─── EXERCISE INPUT ───

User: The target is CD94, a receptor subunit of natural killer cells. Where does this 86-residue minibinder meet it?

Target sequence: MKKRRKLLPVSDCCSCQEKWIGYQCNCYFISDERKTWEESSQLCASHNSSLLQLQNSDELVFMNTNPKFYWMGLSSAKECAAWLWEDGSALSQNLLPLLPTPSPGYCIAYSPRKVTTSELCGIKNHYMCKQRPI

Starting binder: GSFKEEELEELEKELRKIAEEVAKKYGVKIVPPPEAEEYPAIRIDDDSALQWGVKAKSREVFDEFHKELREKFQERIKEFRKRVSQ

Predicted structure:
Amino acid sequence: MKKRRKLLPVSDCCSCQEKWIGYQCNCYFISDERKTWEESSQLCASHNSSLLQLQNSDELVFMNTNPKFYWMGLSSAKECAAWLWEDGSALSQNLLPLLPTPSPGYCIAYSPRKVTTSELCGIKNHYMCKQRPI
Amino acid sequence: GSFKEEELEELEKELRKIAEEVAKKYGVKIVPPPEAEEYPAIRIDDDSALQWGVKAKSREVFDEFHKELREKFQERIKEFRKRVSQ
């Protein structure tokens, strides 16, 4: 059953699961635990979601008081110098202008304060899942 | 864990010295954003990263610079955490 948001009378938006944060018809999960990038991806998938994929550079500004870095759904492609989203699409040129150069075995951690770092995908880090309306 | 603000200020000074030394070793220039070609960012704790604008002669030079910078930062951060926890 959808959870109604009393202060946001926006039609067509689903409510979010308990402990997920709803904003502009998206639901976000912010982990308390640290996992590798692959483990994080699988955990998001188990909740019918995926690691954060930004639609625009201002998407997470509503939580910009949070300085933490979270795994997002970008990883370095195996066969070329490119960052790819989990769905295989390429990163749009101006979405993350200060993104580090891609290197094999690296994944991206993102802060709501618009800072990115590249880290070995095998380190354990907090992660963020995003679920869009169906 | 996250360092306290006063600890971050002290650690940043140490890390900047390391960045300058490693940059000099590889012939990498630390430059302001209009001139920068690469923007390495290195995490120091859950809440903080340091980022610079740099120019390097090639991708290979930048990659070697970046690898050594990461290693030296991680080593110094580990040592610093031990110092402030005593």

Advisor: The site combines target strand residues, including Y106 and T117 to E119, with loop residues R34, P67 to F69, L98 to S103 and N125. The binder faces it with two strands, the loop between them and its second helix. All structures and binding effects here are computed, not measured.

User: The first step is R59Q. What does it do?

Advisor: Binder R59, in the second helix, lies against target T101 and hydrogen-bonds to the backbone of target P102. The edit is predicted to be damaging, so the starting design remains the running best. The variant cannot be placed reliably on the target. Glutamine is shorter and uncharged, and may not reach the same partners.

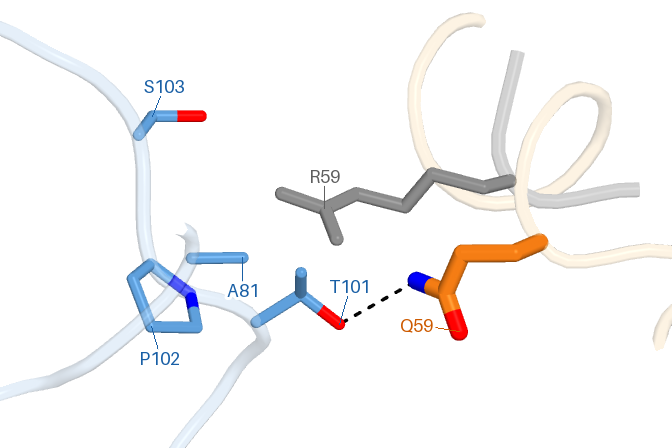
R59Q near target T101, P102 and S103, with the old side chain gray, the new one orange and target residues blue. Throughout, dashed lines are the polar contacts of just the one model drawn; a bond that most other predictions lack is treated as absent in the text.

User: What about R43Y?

───

Restate the listing exactly, starting at its first line and ending at the line where "Advisor: The site" occurs; include both and no other lines.

• **REPLY TO THE EXERCISE**
User: The target is CD94, a receptor subunit of natural killer cells. Where does this 86-residue minibinder meet it?

Target sequence: MKKRRKLLPVSDCCSCQEKWIGYQCNCYFISDERKTWEESSQLCASHNSSLLQLQNSDELVFMNTNPKFYWMGLSSAKECAAWLWEDGSALSQNLLPLLPTPSPGYCIAYSPRKVTTSELCGIKNHYMCKQRPI

Starting binder: GSFKEEELEELEKELRKIAEEVAKKYGVKIVPPPEAEEYPAIRIDDDSALQWGVKAKSREVFDEFHKELREKFQERIKEFRKRVSQ

Predicted structure:
Amino acid sequence: MKKRRKLLPVSDCCSCQEKWIGYQCNCYFISDERKTWEESSQLCASHNSSLLQLQNSDELVFMNTNPKFYWMGLSSAKECAAWLWEDGSALSQNLLPLLPTPSPGYCIAYSPRKVTTSELCGIKNHYMCKQRPI
Amino acid sequence: GSFKEEELEELEKELRKIAEEVAKKYGVKIVPPPEAEEYPAIRIDDDSALQWGVKAKSREVFDEFHKELREKFQERIKEFRKRVSQ
């Protein structure tokens, strides 16, 4: 059953699961635990979601008081110098202008304060899942 | 864990010295954003990263610079955490 948001009378938006944060018809999960990038991806998938994929550079500004870095759904492609989203699409040129150069075995951690770092995908880090309306 | 603000200020000074030394070793220039070609960012704790604008002669030079910078930062951060926890 959808959870109604009393202060946001926006039609067509689903409510979010308990402990997920709803904003502009998206639901976000912010982990308390640290996992590798692959483990994080699988955990998001188990909740019918995926690691954060930004639609625009201002998407997470509503939580910009949070300085933490979270795994997002970008990883370095195996066969070329490119960052790819989990769905295989390429990163749009101006979405993350200060993104580090891609290197094999690296994944991206993102802060709501618009800072990115590249880290070995095998380190354990907090992660963020995003679920869009169906 | 996250360092306290006063600890971050002290650690940043140490890390900047390391960045300058490693940059000099590889012939990498630390430059302001209009001139920068690469923007390495290195995490120091859950809440903080340091980022610079740099120019390097090639991708290979930048990659070697970046690898050594990461290693030296991680080593110094580990040592610093031990110092402030005593």

Advisor: The site combines target strand residues, including Y106 and T117 to E119, with loop residues R34, P67 to F69, L98 to S103 and N125. The binder faces it with two strands, the loop between them and its second helix. All structures and binding effects here are computed, not measured.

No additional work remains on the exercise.